傅燕云看了他这个造型,弯腰放下帆布提包,一屁股在包上坐下了。
阴风顺着敞开的院门向外徐徐吹送,傅西凉站得无聊,掏出怀表看了看时间,发现指针停了,就又是上发条调时间,又是把怀表贴到耳朵上听。
傅燕云看着他:“坏了?”
他冷淡的回答:“我自己会修,用不着你管。”
“噢,”傅燕云点点头:“好极了,了不起。”
“你少对我阴阳怪气,我是不会再理你的了。”
“哟,那我可真是伤心至极。”
“你根本就没有伤心!你那哪里是伤心的样子?”
“伤在心里嘛,表面上当然是看不出来!”
“你就是拿我当个傻瓜对待!”
“没有没有,你绝不傻,还会修表呢。
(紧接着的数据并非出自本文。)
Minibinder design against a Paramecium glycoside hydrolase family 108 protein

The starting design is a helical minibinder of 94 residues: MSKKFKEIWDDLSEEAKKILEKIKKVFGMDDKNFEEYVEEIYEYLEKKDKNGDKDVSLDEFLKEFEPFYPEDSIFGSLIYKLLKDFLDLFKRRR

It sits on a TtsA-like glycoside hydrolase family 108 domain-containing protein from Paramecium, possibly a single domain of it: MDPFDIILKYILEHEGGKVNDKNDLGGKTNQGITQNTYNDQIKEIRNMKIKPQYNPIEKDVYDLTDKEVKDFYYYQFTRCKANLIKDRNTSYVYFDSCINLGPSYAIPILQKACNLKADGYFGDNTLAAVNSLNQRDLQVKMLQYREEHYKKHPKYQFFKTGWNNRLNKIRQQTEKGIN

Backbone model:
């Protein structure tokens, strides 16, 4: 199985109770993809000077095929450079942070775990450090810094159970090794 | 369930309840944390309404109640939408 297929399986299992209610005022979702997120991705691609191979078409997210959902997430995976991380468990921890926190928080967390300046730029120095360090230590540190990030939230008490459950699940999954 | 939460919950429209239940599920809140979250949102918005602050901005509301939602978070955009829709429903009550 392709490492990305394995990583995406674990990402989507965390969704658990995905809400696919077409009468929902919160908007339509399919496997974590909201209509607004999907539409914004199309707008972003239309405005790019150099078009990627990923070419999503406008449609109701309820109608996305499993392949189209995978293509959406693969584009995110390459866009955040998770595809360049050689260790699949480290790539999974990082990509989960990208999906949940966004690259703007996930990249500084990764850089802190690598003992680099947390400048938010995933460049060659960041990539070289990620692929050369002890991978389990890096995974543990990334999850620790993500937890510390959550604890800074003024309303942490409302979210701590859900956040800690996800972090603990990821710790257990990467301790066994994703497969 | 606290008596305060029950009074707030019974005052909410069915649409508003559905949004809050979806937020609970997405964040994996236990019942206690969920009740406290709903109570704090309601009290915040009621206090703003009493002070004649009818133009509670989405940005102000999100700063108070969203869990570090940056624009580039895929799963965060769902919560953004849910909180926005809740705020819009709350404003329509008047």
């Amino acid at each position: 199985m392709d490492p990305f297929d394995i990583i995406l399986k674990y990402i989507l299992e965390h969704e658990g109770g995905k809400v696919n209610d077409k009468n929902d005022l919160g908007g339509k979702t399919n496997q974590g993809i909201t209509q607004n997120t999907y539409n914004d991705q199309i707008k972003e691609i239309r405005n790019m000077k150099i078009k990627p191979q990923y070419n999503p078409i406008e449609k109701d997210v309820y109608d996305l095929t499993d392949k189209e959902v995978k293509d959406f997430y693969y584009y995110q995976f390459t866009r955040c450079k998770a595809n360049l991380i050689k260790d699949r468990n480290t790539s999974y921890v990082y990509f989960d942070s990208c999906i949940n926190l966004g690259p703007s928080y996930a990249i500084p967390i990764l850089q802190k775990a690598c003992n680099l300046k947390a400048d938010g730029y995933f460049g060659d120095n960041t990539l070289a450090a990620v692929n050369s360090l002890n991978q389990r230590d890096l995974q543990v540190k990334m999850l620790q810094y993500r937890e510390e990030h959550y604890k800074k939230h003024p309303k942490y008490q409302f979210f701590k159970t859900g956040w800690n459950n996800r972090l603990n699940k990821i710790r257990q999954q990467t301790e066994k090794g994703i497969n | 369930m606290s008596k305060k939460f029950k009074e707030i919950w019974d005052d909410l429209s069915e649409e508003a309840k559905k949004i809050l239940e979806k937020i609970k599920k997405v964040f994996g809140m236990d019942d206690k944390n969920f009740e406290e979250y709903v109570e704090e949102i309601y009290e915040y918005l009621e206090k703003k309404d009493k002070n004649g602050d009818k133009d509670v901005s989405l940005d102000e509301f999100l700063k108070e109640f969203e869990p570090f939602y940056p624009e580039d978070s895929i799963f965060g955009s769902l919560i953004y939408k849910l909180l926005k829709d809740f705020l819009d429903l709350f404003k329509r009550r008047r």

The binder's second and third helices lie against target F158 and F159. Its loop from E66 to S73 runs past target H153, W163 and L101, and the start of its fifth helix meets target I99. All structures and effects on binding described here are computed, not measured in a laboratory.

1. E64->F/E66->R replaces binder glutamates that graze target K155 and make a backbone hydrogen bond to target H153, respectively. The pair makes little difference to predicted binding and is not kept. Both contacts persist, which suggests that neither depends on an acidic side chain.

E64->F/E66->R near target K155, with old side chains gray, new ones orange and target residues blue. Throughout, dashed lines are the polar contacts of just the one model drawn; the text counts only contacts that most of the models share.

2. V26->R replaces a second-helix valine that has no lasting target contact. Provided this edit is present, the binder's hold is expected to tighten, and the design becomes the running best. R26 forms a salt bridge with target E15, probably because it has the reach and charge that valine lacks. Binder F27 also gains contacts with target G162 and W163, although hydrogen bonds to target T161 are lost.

”说着他向傅西凉一探头,小声问道:“真的会吗?”
傅西凉看着他,被他这一席话闹得也不知道是怒还是悲,只觉得脑子里轰轰乱响,几乎快要失去理智:“当然不会!”
傅燕云微微一笑,缓缓点头:“哦……”
傅西凉第一个念头是痛殴傅燕云,打痛快了为止,但这里不是汽车上,而傅燕云虽然不似他那般孔武有力,但是身手也很不错,尤其是步法灵活,擅躲擅逃。自己在这开阔之处和他战斗,恐怕能从这里一直追到李宅大门口去。